(Records drawn from a dataset)
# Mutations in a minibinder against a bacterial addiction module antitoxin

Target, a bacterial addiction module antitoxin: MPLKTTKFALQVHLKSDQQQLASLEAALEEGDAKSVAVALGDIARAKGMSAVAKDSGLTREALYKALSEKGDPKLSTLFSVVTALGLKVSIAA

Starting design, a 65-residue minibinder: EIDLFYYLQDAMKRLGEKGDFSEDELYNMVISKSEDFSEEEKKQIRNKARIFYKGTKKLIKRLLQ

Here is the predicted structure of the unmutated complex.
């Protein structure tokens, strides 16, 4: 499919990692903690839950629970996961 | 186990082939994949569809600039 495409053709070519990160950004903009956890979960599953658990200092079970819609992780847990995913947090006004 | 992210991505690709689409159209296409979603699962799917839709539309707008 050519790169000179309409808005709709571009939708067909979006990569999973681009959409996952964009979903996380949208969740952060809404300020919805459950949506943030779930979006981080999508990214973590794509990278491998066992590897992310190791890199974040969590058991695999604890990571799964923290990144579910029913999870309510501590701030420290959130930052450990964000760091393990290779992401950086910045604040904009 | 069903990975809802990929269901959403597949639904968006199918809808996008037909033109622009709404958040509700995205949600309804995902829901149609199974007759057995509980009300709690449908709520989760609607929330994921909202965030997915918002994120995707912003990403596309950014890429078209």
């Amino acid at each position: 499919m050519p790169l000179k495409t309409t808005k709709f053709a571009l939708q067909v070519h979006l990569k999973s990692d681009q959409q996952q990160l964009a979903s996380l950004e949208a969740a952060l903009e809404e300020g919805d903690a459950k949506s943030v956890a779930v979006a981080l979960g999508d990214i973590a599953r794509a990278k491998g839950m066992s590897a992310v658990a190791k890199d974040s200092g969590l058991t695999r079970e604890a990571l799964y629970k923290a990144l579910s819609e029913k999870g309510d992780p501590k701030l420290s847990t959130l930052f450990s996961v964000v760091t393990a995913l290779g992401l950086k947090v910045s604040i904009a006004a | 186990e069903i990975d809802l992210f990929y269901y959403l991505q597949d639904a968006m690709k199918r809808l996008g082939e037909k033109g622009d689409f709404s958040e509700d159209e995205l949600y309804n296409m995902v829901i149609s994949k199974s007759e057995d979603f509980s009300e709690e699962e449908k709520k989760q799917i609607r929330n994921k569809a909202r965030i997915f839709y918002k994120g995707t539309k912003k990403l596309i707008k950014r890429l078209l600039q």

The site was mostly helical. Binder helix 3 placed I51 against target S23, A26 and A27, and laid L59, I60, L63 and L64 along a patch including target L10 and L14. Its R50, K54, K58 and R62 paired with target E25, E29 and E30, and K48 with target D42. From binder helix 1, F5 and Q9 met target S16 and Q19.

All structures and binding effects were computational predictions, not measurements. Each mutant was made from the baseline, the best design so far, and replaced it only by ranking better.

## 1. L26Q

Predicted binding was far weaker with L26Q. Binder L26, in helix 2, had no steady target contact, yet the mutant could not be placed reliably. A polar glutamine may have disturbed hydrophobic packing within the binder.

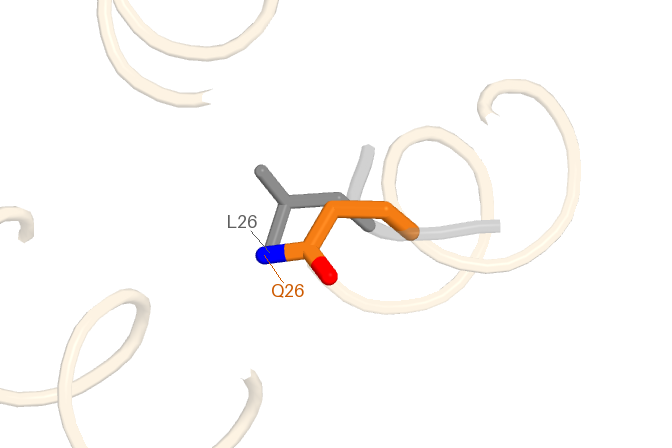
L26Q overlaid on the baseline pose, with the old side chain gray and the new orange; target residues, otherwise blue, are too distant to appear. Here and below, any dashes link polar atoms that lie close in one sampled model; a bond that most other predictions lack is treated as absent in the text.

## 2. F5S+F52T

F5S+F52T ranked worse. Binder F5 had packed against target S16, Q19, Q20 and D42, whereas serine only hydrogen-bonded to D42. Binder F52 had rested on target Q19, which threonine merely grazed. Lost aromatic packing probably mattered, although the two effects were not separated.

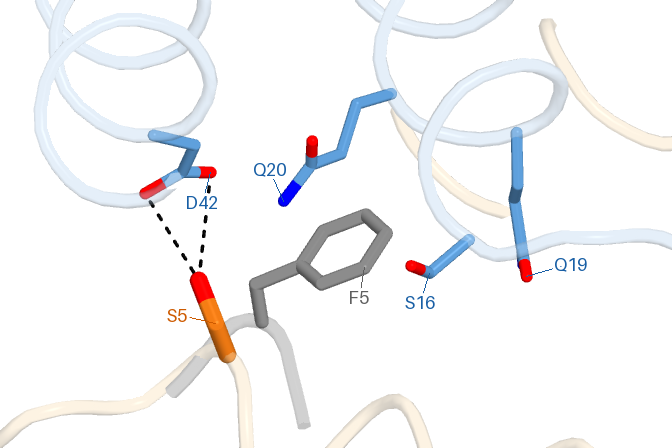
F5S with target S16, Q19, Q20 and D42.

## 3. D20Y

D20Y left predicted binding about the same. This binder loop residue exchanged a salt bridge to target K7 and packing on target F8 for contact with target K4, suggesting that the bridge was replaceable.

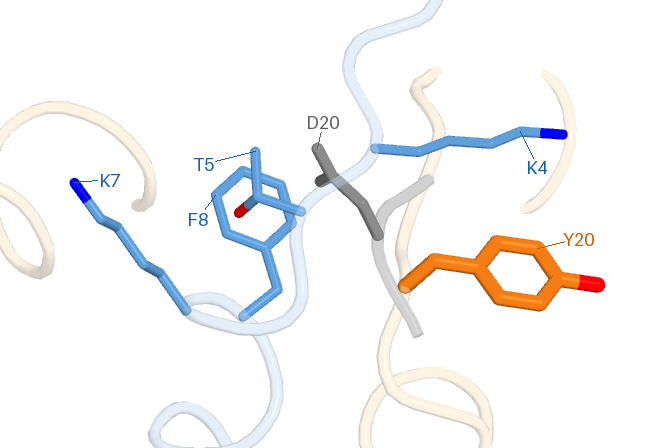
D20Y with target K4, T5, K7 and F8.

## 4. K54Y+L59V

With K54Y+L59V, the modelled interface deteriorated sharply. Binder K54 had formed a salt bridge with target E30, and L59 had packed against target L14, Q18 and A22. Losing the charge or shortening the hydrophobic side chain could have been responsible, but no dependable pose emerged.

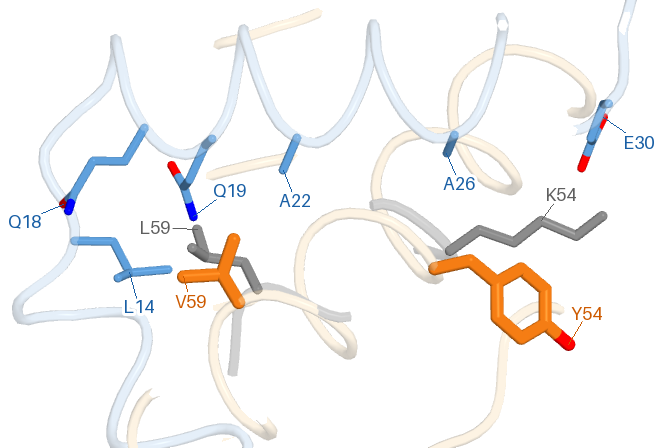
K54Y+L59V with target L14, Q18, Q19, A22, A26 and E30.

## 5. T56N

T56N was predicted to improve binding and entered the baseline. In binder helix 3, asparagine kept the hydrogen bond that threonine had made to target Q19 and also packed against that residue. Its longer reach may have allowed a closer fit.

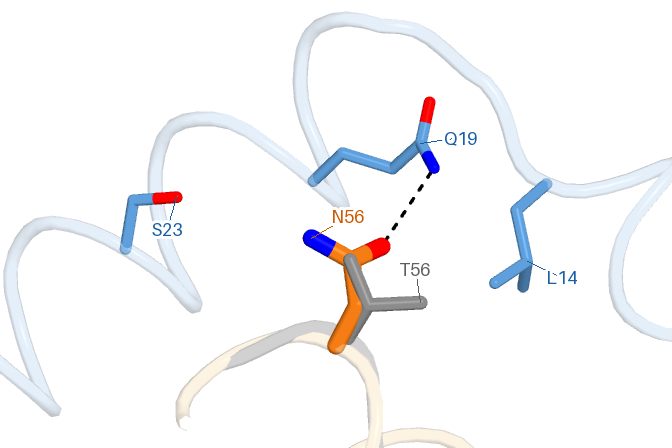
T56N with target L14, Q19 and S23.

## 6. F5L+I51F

PROMPT
Your answer should be each line from the entries that includes the string "addiction".

RESULT
# Mutations in a minibinder against a bacterial addiction module antitoxin
Target, a bacterial addiction module antitoxin: MPLKTTKFALQVHLKSDQQQLASLEAALEEGDAKSVAVALGDIARAKGMSAVAKDSGLTREALYKALSEKGDPKLSTLFSVVTALGLKVSIAA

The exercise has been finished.